The house itself was approached by a court-yard, and round it was a
corridor on to which rooms opened, as at Pompeii. In the middle of
the court there was a bath and a fountain. Having passed the court
we came to the main body of the house, which was two stories in
height. The rooms were large and lofty; perhaps at first they
looked rather bare of furniture, but in hot climates people
generally keep their rooms more bare than they do in colder ones.
I missed also the sight of a grand piano or some similar
instrument, there being no means of producing music in any of the
rooms save the larger drawing-room, where there were half a dozen
large bronze gongs, which the ladies used occasionally to beat
about at random. It was not pleasant to hear them, but I have
heard quite as unpleasant music both before and since.

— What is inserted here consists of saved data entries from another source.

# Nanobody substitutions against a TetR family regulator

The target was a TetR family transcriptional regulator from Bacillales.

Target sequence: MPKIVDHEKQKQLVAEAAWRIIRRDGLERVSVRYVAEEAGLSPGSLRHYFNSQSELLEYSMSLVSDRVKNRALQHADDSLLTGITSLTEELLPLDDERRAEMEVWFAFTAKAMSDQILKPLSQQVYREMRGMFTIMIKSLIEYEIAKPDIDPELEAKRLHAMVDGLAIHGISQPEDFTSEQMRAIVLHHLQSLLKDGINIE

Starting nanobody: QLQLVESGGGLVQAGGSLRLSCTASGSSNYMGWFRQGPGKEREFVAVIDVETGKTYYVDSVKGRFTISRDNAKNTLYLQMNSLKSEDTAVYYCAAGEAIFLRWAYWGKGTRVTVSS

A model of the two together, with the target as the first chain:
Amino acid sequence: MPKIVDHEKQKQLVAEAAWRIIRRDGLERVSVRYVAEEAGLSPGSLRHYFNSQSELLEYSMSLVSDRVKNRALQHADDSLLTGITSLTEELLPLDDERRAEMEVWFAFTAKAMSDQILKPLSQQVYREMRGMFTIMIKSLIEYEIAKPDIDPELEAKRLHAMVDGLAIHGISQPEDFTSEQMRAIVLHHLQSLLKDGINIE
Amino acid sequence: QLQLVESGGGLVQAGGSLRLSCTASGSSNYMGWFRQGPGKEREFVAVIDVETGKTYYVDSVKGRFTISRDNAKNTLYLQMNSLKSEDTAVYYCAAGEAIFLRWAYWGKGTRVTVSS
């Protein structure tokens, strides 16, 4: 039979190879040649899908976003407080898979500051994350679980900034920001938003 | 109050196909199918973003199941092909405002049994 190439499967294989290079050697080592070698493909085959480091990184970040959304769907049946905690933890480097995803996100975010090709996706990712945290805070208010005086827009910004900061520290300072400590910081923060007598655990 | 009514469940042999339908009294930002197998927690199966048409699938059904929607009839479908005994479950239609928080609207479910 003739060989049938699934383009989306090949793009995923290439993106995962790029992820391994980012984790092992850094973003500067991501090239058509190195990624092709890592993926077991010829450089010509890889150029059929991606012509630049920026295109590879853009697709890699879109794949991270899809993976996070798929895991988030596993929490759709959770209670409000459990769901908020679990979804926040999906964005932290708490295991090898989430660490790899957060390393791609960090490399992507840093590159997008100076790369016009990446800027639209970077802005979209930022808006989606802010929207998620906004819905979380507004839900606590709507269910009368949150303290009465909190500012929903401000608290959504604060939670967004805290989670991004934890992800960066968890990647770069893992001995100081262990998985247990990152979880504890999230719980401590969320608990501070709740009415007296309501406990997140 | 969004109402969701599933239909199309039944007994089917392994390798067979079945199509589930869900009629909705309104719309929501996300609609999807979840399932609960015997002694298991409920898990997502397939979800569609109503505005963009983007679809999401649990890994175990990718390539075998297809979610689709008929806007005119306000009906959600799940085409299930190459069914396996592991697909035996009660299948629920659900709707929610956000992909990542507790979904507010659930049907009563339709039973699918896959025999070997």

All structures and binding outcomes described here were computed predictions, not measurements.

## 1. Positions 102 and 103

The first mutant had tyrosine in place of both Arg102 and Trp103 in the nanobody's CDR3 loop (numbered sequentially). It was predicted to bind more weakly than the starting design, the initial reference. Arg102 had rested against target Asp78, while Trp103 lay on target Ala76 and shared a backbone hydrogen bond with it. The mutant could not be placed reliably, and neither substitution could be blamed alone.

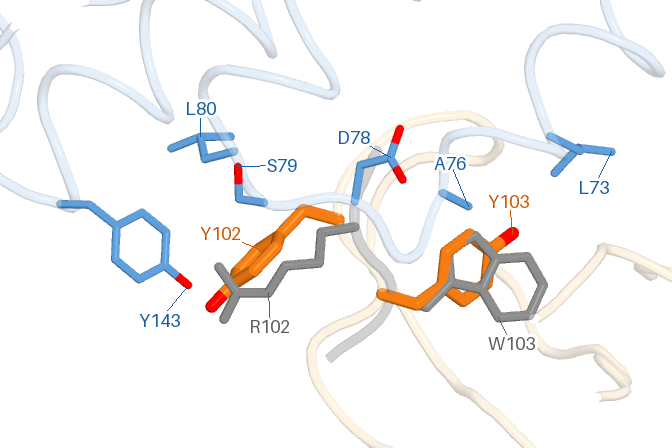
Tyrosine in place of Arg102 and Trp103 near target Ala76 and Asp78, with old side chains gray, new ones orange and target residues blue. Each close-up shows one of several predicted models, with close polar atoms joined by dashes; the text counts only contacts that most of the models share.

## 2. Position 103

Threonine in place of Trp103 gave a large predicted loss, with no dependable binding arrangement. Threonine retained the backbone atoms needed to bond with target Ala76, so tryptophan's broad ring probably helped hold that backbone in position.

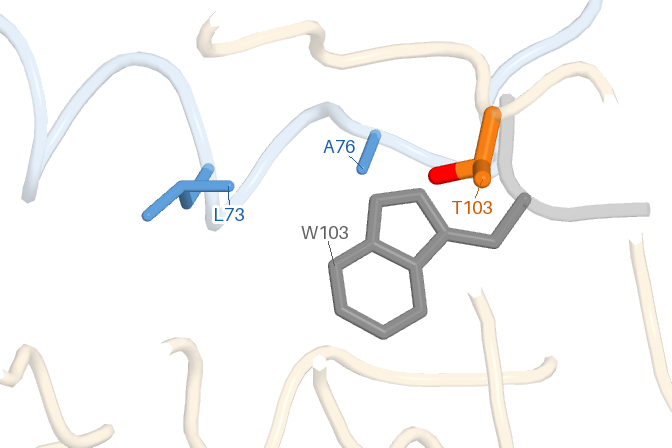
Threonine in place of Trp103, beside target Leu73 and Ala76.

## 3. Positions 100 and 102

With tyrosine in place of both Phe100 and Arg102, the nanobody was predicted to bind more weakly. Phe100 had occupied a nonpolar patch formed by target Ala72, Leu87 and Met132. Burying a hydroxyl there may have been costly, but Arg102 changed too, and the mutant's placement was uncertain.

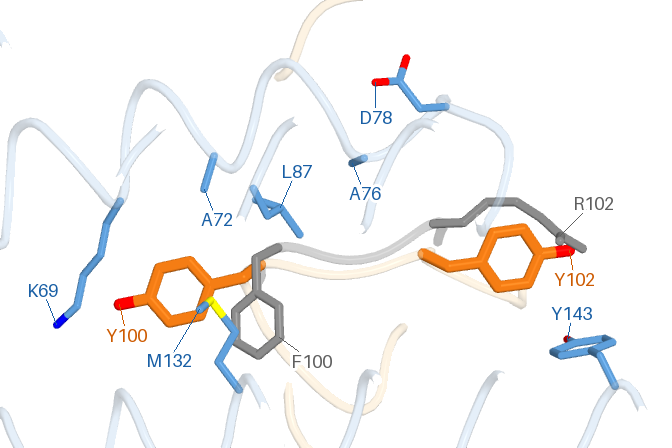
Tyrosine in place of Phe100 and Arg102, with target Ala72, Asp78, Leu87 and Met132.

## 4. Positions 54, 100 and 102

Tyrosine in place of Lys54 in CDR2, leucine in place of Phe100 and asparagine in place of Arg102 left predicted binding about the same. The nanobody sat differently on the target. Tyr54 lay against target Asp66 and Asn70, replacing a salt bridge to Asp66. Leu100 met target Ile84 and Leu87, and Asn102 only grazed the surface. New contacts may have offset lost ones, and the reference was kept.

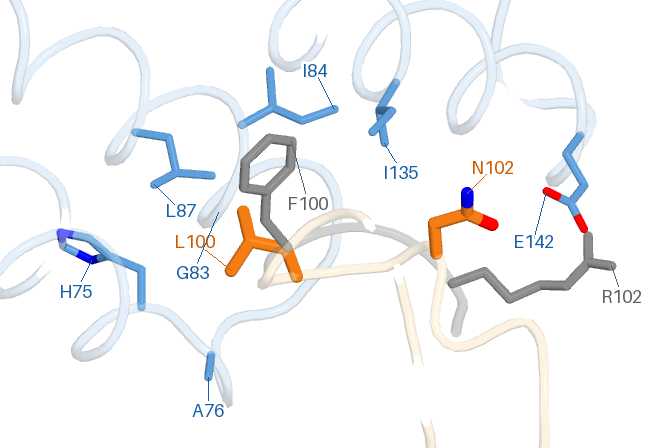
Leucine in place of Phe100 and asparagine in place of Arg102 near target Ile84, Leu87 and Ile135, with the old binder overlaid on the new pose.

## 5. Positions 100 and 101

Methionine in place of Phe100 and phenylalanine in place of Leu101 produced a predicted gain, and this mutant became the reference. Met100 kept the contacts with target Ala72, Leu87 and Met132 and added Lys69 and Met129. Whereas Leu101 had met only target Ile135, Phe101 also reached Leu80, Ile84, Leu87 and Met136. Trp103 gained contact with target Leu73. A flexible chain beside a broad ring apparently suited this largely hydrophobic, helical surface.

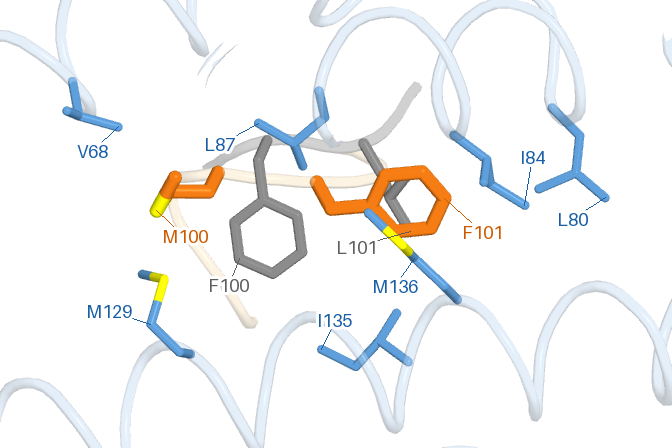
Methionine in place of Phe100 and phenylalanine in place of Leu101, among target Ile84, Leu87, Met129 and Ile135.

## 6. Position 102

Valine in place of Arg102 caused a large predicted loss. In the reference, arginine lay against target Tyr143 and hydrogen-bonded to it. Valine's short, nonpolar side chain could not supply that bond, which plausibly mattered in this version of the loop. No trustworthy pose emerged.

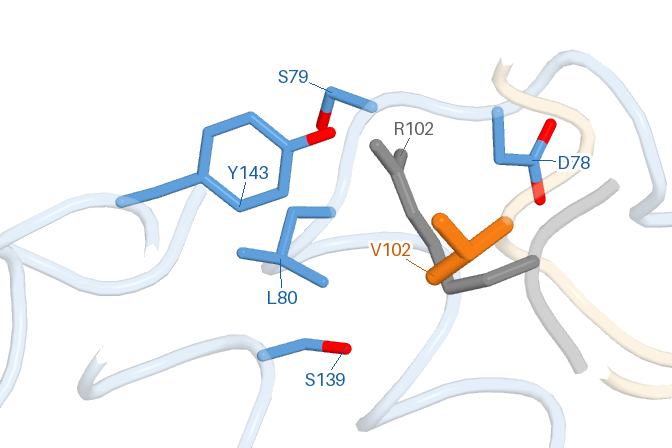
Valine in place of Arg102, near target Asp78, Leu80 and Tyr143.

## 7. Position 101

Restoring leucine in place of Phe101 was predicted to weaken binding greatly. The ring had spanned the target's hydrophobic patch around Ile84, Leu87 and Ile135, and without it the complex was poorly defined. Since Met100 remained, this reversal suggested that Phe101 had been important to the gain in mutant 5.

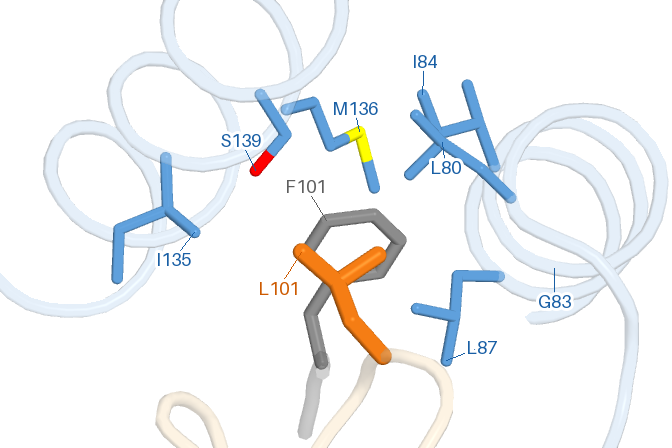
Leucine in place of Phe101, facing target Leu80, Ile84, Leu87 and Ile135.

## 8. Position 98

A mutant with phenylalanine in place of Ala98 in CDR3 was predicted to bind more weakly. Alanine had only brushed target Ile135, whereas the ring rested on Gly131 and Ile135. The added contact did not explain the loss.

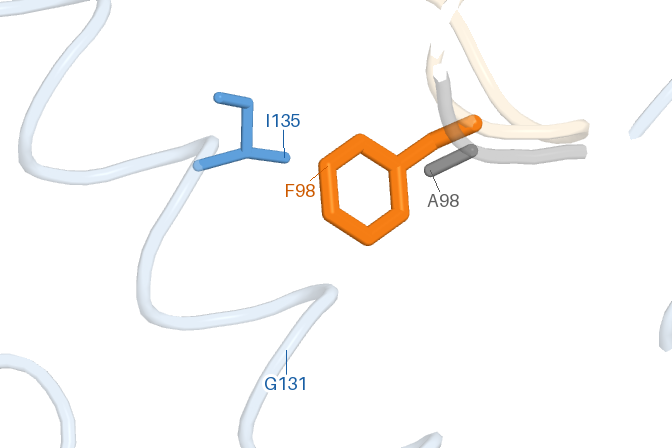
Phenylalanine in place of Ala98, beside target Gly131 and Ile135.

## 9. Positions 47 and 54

Mr. Nosnibor took me through several spacious rooms till we reached
a boudoir where were his wife and daughters, of whom I had heard
from the interpreter. Mrs. Nosnibor was about forty years old, and
still handsome, but she had grown very stout: her daughters were
in the prime of youth and exquisitely beautiful. I gave the
preference almost at once to the younger, whose name was Arowhena;
for the elder sister was haughty, while the younger had a very
winning manner. Mrs. Nosnibor received me with the perfection of
courtesy, so that I must have indeed been shy and nervous if I had
not at once felt welcome. Scarcely was the ceremony of my
introduction well completed before a servant announced that dinner
was ready in the next room. I was exceedingly hungry, and the
dinner was beyond all praise. Can the reader wonder that I began
to consider myself in excellent quarters? "That man embezzle
money?" thought I to myself; "impossible."
But I noticed that my host was uneasy during the whole meal, and
that he ate nothing but a little bread and milk; towards the end of
dinner there came a tall lean man with a black beard, to whom Mr.
Nosnibor and the whole family paid great attention: he was the
family straightener. With this gentleman Mr. Nosnibor retired into
another room, from which there presently proceeded a sound of
weeping and wailing. I could hardly believe my ears, but in a few
minutes I got to know for a certainty that they came from Mr.
Nosnibor himself.
"Poor papa," said Arowhena, as she helped herself composedly to the
salt, "how terribly he has suffered."
"Yes," answered her mother; "but I think he is quite out of danger
now."
Then they went on to explain to me the circumstances of the case,
and the treatment which the straightener had prescribed, and how
successful he had been--all which I will reserve for another
chapter, and put rather in the form of a general summary of the
opinions current upon these subjects than in the exact words in
which the facts were delivered to me; the reader, however, is
earnestly requested to believe that both in this next chapter and
in those that follow it I have endeavoured to adhere most
conscientiously to the strictest accuracy, and that I have never
willingly misrepresented, though I may have sometimes failed to
understand all the bearings of an opinion or custom.